En cuanto al bloque no nacionalista -PP, PSE y UA-, sus resultados de conjunto siempre fueron mediocres en las elecciones autonómicas -en torno al 20% sobre el censo-, hasta las autonómicas del 98 -26,9%-. Excepción hecha de las generales del 82 -33,1% sobre el censo-, sus mejores resultados los alcanzan en las generales de 2000 -32,6%-, atípicas dada la incomparecencia de HB. Esos resultados pueden, sin embargo, marcar su techo actual, pues en las autonómicas de 2001 bajan en términos porcentuales y absolutos -31,9% sobre el censo y 9.690 votos menos-, a pesar del incremento de participación en 275.000 votantes respecto a las anteriores, incremento del que no parece que se beneficien en absoluto. Quedan a escasos 25.000 votos de PNV y EA, resultado que se ha esgrimido para suavizar la derrota. Pero al hacerlo se ha solido ignorar que en las autonómicas del 98 sacaron 8.576 votos más que PNV y EA.

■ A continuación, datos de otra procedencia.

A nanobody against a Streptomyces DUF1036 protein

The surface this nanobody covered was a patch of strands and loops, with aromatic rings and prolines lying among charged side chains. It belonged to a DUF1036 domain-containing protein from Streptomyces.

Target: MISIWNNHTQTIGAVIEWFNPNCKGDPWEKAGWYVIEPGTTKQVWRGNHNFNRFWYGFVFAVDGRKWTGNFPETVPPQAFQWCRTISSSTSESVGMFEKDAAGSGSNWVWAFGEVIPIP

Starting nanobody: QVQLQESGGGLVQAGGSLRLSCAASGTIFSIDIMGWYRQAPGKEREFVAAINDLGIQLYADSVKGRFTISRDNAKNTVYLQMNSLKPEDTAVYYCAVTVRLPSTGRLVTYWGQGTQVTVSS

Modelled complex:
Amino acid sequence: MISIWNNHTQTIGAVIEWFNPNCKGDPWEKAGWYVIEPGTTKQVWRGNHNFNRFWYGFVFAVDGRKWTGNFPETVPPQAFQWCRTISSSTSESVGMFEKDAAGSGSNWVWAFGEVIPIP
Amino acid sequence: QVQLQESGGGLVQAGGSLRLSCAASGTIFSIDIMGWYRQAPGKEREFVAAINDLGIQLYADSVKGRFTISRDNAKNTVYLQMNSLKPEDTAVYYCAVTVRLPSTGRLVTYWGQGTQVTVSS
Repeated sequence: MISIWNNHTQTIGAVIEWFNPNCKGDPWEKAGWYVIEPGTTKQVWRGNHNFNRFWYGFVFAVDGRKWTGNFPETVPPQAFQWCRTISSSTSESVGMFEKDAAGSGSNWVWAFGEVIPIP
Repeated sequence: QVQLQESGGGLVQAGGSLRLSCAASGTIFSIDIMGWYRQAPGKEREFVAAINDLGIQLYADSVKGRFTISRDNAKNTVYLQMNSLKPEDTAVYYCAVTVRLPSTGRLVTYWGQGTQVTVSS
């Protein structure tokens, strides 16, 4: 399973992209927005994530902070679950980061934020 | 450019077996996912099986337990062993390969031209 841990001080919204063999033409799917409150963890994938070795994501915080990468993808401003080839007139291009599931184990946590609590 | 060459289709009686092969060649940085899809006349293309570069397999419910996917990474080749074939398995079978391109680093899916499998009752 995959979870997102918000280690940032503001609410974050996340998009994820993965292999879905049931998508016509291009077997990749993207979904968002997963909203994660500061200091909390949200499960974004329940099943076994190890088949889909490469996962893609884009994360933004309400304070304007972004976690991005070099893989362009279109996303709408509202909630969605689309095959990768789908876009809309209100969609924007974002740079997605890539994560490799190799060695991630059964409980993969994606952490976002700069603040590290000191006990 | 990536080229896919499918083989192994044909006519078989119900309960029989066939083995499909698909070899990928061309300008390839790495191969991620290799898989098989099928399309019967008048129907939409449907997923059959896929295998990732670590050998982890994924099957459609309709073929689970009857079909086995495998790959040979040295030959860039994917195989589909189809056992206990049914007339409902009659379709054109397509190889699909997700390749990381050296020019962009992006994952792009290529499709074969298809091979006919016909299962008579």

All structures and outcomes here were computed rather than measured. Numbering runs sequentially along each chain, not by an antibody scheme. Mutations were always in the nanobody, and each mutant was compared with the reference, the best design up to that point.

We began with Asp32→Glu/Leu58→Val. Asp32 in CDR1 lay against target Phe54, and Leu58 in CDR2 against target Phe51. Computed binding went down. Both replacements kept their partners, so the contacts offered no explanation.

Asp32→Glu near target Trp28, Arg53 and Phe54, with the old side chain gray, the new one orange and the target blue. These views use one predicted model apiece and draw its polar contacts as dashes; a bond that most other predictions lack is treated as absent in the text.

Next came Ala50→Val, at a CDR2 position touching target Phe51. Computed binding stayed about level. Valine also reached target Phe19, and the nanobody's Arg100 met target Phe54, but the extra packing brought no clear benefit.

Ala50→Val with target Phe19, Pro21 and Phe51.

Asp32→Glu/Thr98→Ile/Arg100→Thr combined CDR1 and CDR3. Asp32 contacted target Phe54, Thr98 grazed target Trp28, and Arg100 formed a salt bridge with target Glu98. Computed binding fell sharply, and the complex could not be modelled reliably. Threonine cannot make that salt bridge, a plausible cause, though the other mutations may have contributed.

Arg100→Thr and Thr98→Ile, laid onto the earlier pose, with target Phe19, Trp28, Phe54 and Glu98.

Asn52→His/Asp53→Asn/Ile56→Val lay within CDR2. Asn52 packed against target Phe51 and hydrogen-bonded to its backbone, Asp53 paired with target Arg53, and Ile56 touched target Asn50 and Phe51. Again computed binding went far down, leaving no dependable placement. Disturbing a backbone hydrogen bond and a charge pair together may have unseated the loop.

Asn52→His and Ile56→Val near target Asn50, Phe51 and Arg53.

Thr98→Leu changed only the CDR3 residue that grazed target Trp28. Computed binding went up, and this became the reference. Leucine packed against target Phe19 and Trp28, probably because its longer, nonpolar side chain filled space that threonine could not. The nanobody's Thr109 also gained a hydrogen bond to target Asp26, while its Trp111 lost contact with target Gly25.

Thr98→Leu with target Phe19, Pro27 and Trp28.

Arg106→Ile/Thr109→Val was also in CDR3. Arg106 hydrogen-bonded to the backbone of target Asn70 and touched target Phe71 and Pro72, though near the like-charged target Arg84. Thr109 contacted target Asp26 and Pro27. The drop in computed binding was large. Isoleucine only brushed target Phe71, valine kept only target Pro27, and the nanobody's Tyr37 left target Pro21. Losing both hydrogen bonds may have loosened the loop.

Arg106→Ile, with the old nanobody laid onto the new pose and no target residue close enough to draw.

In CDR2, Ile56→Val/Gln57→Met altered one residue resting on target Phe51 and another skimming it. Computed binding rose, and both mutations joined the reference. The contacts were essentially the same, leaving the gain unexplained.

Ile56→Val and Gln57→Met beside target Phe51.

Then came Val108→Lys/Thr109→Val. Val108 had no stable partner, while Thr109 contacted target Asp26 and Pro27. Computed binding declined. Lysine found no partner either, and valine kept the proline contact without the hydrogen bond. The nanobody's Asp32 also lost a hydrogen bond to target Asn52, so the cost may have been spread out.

La brecha abierta el año 97 entre nacionalistas y no nacionalistas dentro de lo que fue el bloque democrático ha ido adquiriendo tintes agónicos, y no parece que vaya a cerrarse con el arreglo, un acuerdo entre partes sobre el desarrollo autonómico que conllevara alguna forma de gobierno de concentración o un consenso parlamentario férreo en algunas materias. La vía emprendida, y me temo que irreversible, es la del enfrentamiento de propuestas antagónicas, enfrentamiento que sólo se puede resolver electoralmente, salvo que se opte por otro tipo de soluciones. A la vista de los resultados electorales expuestos, y dada la constancia del voto nacionalista incluso en los momentos de radicalización, al bloque no nacionalista sólo le queda incentivar su voto y esperar a un pinchazo del adversario; o bien perseverar mediante una estrategia de asaltos parciales, que tienen el factor tiempo en su contra; o bien recurrir a una ingeniería política de resultados inciertos. En este sentido, la ilegalización de Batasuna, además de otros objetivos encomiables, tiene también ese propósito: el achique del bloque nacionalista, reducido ahora electoralmente a PNV y EA; achique que puede causar su derrota, o invalidar sus proyectos en función de derrotas parciales pero determinantes.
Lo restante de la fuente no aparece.